Davide Ripepi , Riccardo Zaffaroni , Martin Kolen , Joost Middelkoop and Fokko M. Mulder *
Department of Chemical Engineering, Faculty of Applied Sciences, Delft University of Technology, 2629HZ Delft, The Netherlands. E-mail: F.M.Mulder@tudelft.nl

Received 27th January 2022 , Accepted 2nd March 2022

First published on 3rd March 2022


Abstract

Rapid advances in electrocatalytic ammonia synthesis are impeded by laborious detection methods commonly used in the field and by constant risk of external contaminations, which generates misleading false positives. We developed a facile real-time GC-MS method for sensitive isotope NH3 quantification, requiring no external sample manipulations. This method ensures high detection reliability paramount to accelerate (electro-)catalyst screening.

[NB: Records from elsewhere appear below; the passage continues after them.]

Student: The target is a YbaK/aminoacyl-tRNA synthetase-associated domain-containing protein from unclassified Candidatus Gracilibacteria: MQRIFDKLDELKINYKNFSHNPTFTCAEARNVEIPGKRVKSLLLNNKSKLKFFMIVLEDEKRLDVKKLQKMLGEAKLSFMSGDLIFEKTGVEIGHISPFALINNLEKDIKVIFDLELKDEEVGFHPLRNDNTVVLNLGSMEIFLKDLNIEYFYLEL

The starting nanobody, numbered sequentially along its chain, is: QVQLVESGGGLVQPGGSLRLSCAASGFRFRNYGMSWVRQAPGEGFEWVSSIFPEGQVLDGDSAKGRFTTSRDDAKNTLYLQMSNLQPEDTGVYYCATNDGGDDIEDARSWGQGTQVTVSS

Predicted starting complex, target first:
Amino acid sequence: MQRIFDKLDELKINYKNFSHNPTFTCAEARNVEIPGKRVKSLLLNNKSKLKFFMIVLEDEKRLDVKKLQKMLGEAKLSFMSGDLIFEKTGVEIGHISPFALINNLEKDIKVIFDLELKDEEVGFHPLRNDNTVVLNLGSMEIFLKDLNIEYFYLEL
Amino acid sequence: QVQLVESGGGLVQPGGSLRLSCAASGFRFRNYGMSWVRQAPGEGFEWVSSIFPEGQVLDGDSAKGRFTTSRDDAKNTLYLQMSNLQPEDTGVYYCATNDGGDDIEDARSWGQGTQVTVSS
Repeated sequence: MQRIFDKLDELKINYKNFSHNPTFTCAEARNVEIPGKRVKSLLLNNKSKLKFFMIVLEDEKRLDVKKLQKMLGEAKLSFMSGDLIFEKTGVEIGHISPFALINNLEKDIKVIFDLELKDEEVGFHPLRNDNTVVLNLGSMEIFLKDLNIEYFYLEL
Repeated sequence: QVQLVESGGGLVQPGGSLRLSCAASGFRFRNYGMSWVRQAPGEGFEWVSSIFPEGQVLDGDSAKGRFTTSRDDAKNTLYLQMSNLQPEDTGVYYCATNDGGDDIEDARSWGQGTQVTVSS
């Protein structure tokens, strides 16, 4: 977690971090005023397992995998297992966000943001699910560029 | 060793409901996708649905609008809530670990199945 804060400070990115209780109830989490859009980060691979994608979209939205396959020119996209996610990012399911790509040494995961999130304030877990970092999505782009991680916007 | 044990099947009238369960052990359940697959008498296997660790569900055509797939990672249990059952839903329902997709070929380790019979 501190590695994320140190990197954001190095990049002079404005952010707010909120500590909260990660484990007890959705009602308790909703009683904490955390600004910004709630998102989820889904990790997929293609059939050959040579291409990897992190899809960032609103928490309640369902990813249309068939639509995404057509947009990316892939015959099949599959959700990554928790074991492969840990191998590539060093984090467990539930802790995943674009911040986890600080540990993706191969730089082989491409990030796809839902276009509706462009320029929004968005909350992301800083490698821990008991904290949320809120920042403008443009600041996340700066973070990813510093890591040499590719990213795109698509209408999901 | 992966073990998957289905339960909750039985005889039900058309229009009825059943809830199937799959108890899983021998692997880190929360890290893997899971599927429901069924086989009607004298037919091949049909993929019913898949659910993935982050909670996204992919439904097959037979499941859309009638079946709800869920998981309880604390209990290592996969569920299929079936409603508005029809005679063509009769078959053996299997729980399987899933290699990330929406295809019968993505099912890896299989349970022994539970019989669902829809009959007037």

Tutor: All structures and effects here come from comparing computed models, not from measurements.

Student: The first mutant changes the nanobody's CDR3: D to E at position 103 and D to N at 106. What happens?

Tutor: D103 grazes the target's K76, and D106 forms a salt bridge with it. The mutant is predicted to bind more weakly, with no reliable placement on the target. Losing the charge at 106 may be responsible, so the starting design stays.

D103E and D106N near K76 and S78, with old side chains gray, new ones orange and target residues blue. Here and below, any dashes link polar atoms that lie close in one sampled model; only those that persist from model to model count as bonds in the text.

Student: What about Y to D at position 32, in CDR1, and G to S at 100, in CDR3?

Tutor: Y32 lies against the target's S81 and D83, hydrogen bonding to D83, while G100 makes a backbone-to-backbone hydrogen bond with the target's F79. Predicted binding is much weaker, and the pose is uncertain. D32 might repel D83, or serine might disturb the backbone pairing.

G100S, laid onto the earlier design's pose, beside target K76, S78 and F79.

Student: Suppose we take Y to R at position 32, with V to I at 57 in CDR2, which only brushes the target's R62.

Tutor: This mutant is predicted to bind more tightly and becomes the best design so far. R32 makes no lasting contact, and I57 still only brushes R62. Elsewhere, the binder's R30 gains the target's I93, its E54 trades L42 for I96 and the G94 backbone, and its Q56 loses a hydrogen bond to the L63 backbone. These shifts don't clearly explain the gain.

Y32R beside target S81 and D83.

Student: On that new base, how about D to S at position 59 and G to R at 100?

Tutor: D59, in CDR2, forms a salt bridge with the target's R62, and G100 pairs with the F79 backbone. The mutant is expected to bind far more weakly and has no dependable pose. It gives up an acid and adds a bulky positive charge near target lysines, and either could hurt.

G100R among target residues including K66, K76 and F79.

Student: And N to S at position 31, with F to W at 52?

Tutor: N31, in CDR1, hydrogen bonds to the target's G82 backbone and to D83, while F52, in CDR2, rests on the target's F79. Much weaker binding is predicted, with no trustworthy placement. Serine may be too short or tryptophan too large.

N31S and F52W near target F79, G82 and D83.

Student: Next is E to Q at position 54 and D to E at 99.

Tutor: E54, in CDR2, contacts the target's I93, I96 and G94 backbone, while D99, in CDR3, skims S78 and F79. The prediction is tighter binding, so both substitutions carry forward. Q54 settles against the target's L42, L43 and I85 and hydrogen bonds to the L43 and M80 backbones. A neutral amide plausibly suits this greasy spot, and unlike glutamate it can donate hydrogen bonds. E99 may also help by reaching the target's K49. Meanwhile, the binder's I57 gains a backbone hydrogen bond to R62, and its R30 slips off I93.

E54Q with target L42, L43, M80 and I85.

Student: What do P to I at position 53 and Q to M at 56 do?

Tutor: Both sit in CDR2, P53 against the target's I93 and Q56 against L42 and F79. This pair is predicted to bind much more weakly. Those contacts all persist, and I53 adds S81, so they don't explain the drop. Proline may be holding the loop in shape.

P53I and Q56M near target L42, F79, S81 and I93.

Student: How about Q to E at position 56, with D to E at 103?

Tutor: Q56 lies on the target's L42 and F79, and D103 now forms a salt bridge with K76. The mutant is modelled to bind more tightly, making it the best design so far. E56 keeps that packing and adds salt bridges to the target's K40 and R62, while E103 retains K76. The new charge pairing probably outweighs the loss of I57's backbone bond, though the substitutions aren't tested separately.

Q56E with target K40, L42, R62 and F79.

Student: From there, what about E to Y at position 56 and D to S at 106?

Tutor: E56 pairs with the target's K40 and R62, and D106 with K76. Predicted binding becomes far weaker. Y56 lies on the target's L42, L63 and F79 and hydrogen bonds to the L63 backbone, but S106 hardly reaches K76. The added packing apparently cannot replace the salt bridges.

Ammonia (NH3) is an essential commodity at the base of modern agriculture, as well as a potential high energy density and carbon free energy carrier compound (22.5 MJ kg−1).1 Currently, the Haber–Bosch process produces NH3 at large scale from dinitrogen (N2) and hydrogen (H2) derived from steam-methane reforming. The overall ammonia synthesis process demands high pressure and temperature operating conditions and it has a significant impact on the worldwide energy consumption (1–2%) and carbon dioxide emissions (1.4%).2 In this context, direct electrochemical nitrogen reduction to ammonia, when powered by renewable energy sources, would have negligible carbon footprint and may represent a more flexible and decentralised option. In a future characterised by a large number of distributed renewable energy generation sites, such electrochemical approaches may provide an environmental friendly solution to the growing demand for green ammonia. The electrochemical conversion of N2 to NH3 involves, among other challenges,3,4 the arduous activation and stepwise hydrogenation of the N–N triple bond (941 kJ mol−1) and competition with the kinetically more favoured hydrogen evolution reaction (HER). This results in sluggish ammonia production rates (usually of the order of 10–10 mol NH3 cm−2 s−1) and poor faradaic efficiency (FE) around 10%.5 Values that are still far from the commercially relevant threshold of 10–6 mol NH3 cm−2 s−1 at 90% FE,6 thus revealing the relatively low maturity of current electrochemical ammonia synthesis technology and highlighting the urgent need for faster electro-catalyst development.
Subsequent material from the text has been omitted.